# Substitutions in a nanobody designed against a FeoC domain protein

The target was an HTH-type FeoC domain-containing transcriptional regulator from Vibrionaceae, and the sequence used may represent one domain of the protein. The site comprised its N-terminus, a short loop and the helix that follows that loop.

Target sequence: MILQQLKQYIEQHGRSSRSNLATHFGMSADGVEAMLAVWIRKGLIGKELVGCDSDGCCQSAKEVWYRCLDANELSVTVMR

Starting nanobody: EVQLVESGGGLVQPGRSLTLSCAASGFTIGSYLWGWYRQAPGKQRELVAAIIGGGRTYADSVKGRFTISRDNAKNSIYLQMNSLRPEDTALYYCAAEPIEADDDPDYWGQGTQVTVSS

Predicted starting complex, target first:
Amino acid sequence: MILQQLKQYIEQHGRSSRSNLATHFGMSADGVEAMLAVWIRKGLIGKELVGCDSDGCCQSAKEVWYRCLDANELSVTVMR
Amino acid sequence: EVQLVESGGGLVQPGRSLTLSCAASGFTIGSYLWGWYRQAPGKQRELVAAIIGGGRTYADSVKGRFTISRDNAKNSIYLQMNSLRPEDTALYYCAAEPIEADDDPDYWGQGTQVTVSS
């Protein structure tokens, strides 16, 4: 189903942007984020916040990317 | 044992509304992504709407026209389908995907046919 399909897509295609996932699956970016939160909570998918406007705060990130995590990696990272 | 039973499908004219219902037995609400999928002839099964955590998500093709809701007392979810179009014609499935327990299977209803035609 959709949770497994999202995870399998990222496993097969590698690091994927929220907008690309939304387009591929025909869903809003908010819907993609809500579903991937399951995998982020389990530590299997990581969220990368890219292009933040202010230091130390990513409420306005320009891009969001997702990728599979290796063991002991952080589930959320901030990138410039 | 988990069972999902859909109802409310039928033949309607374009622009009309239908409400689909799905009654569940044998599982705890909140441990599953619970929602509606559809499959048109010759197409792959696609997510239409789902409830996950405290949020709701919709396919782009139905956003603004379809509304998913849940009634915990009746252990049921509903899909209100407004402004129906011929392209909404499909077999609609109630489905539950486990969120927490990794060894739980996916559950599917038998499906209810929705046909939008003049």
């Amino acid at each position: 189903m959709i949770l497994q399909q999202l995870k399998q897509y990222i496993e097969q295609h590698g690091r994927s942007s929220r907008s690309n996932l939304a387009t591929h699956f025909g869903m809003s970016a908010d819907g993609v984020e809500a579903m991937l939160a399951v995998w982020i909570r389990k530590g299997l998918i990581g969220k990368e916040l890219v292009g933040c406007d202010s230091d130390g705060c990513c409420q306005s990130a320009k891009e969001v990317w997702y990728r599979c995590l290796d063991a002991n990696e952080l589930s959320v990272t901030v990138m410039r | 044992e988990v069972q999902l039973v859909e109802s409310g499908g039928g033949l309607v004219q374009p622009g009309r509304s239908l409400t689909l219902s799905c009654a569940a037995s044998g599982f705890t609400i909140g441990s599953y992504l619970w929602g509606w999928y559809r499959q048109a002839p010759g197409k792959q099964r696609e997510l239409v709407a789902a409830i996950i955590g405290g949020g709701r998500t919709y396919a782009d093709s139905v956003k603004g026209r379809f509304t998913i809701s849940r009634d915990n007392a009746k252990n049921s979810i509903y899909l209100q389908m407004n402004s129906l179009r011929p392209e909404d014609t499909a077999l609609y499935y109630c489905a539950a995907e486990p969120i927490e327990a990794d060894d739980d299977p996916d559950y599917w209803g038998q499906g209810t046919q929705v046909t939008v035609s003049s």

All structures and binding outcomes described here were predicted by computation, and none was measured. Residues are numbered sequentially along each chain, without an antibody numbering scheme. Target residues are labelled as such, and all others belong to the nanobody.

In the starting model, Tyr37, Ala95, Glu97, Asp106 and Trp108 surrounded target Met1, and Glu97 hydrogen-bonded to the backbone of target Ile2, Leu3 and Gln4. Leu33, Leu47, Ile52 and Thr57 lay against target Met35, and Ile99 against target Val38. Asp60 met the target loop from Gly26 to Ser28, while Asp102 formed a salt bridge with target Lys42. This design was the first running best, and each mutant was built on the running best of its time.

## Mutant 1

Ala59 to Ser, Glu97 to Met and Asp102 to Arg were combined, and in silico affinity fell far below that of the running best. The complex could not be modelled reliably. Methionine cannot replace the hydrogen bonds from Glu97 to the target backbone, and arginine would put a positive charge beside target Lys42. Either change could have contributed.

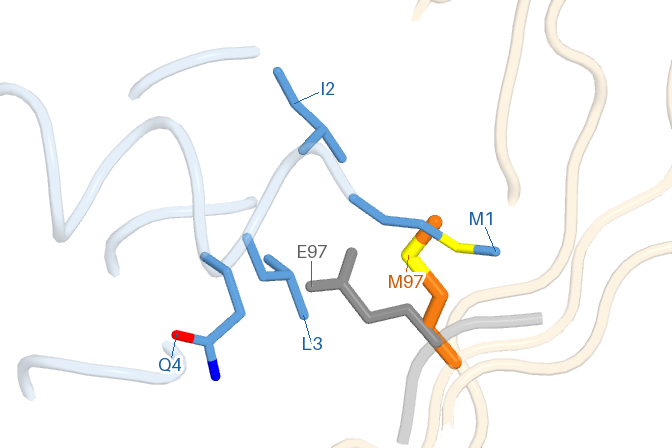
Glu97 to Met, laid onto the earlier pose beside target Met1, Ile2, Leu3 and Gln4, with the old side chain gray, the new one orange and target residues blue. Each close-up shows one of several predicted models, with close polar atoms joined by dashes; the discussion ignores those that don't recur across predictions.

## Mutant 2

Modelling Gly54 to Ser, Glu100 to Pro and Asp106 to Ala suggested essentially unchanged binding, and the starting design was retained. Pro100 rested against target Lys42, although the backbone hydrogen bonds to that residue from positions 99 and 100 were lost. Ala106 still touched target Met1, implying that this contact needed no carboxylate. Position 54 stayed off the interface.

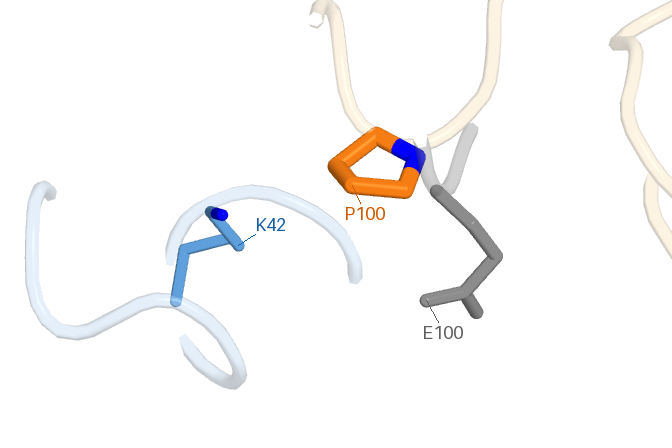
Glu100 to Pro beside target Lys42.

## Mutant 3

—————

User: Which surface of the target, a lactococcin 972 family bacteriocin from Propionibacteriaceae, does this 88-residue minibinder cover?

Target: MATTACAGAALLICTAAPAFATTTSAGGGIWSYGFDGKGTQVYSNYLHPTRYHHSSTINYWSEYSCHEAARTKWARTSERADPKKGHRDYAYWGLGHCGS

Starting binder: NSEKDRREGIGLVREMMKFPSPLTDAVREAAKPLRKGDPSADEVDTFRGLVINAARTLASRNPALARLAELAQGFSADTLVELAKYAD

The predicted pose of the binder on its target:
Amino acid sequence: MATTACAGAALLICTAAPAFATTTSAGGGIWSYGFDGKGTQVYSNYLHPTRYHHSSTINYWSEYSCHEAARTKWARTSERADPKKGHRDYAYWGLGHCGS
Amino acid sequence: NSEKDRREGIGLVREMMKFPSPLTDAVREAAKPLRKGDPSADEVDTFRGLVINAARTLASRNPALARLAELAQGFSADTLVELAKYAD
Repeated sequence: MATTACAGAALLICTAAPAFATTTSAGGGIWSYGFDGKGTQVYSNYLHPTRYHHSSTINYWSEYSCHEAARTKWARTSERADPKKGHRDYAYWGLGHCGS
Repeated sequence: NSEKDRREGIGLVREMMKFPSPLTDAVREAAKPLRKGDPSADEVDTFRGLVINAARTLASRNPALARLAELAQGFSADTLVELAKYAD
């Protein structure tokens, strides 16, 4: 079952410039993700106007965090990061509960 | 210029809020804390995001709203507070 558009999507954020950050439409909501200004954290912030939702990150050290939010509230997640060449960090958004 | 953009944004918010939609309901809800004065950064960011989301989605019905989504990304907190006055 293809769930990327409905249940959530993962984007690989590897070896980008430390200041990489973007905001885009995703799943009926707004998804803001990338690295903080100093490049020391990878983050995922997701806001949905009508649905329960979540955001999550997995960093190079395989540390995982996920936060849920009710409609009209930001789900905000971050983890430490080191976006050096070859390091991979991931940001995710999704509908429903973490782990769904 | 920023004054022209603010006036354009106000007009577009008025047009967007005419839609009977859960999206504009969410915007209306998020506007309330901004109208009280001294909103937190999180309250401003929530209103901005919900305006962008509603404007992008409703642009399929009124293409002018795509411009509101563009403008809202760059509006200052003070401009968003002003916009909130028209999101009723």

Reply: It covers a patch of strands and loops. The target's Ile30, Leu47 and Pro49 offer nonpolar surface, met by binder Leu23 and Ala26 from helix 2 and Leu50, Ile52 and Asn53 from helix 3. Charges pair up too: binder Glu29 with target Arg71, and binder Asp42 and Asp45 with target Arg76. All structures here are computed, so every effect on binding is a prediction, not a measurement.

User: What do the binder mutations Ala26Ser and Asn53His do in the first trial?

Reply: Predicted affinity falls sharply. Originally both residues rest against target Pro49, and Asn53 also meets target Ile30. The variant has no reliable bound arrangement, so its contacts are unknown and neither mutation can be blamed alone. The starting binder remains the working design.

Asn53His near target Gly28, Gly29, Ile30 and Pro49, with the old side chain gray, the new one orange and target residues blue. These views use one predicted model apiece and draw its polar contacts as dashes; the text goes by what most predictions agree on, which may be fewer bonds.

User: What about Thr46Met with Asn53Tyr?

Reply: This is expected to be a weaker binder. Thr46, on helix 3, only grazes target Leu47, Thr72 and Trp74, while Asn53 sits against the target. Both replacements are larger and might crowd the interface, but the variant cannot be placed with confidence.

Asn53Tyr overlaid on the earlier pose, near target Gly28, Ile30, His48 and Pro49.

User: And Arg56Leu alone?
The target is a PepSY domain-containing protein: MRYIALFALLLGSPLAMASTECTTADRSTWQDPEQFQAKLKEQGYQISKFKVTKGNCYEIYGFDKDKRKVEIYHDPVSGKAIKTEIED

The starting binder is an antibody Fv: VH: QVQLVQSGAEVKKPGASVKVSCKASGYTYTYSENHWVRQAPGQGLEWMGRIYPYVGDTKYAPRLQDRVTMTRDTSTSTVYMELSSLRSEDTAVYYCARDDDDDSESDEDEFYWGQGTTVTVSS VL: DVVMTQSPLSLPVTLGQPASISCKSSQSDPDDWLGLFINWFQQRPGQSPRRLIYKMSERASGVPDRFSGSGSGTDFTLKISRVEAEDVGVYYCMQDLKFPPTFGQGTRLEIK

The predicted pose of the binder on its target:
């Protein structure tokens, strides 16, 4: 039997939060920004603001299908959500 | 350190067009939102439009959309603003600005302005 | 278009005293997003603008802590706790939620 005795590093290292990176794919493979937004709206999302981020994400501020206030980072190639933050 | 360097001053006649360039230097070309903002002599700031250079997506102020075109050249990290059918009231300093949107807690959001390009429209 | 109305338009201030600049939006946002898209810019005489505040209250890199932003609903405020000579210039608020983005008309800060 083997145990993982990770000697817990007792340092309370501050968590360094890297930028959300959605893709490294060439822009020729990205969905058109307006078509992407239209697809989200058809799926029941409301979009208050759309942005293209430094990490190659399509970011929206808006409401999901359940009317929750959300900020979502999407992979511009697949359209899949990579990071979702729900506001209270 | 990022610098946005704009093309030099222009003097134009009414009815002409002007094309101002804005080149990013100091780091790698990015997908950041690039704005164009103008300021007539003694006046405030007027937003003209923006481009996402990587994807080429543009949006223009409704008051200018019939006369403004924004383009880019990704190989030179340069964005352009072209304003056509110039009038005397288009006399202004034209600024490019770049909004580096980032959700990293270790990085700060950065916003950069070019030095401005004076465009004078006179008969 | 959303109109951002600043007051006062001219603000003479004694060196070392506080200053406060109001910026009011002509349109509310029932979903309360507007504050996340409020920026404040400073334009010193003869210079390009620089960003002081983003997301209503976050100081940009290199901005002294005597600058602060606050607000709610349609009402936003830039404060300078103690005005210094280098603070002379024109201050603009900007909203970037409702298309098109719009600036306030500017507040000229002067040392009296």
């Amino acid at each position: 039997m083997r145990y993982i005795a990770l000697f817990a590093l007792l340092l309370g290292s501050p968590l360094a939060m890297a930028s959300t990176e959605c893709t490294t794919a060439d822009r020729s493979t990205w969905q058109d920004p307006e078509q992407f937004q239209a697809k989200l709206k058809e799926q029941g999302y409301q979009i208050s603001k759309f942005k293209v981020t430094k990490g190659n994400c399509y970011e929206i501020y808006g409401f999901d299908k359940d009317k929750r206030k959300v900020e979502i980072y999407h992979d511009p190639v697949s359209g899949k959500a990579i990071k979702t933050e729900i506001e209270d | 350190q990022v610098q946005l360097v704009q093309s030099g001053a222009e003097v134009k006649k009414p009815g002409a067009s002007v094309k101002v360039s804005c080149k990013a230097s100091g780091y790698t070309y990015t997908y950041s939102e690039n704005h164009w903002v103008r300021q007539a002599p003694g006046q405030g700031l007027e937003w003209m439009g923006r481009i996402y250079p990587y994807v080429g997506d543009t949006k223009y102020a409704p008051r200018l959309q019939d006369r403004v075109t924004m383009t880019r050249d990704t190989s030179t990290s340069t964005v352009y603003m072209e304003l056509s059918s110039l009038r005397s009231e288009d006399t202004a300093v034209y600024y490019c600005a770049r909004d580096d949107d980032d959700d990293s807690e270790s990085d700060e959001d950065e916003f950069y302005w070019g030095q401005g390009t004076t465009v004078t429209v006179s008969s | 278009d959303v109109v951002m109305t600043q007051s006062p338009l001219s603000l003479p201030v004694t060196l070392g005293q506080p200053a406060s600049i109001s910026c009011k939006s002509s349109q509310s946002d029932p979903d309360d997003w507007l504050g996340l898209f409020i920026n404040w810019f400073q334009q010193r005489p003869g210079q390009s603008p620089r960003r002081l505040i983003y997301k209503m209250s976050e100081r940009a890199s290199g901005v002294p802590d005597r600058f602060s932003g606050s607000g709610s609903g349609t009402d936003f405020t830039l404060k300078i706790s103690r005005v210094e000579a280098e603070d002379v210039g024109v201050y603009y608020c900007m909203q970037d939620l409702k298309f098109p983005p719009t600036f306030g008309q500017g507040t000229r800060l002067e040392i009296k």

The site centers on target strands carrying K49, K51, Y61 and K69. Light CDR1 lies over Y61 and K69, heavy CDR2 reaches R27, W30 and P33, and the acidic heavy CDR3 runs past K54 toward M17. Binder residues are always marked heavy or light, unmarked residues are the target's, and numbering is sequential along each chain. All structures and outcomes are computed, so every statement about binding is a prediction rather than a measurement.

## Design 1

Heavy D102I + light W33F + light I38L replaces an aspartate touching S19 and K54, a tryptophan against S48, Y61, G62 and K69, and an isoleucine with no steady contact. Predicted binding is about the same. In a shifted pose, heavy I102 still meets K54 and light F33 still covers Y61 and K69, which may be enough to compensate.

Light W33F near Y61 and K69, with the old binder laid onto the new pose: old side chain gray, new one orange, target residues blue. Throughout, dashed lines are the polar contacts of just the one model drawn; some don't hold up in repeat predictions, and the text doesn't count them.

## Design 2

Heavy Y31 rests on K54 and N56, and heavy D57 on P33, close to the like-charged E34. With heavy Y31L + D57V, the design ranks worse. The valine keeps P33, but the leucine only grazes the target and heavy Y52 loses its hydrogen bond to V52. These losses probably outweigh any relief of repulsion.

—————

WHAT TO DO —
The answer is a single number, the count of lines in the records that contain the string "first".

TASK RESPONSE —
3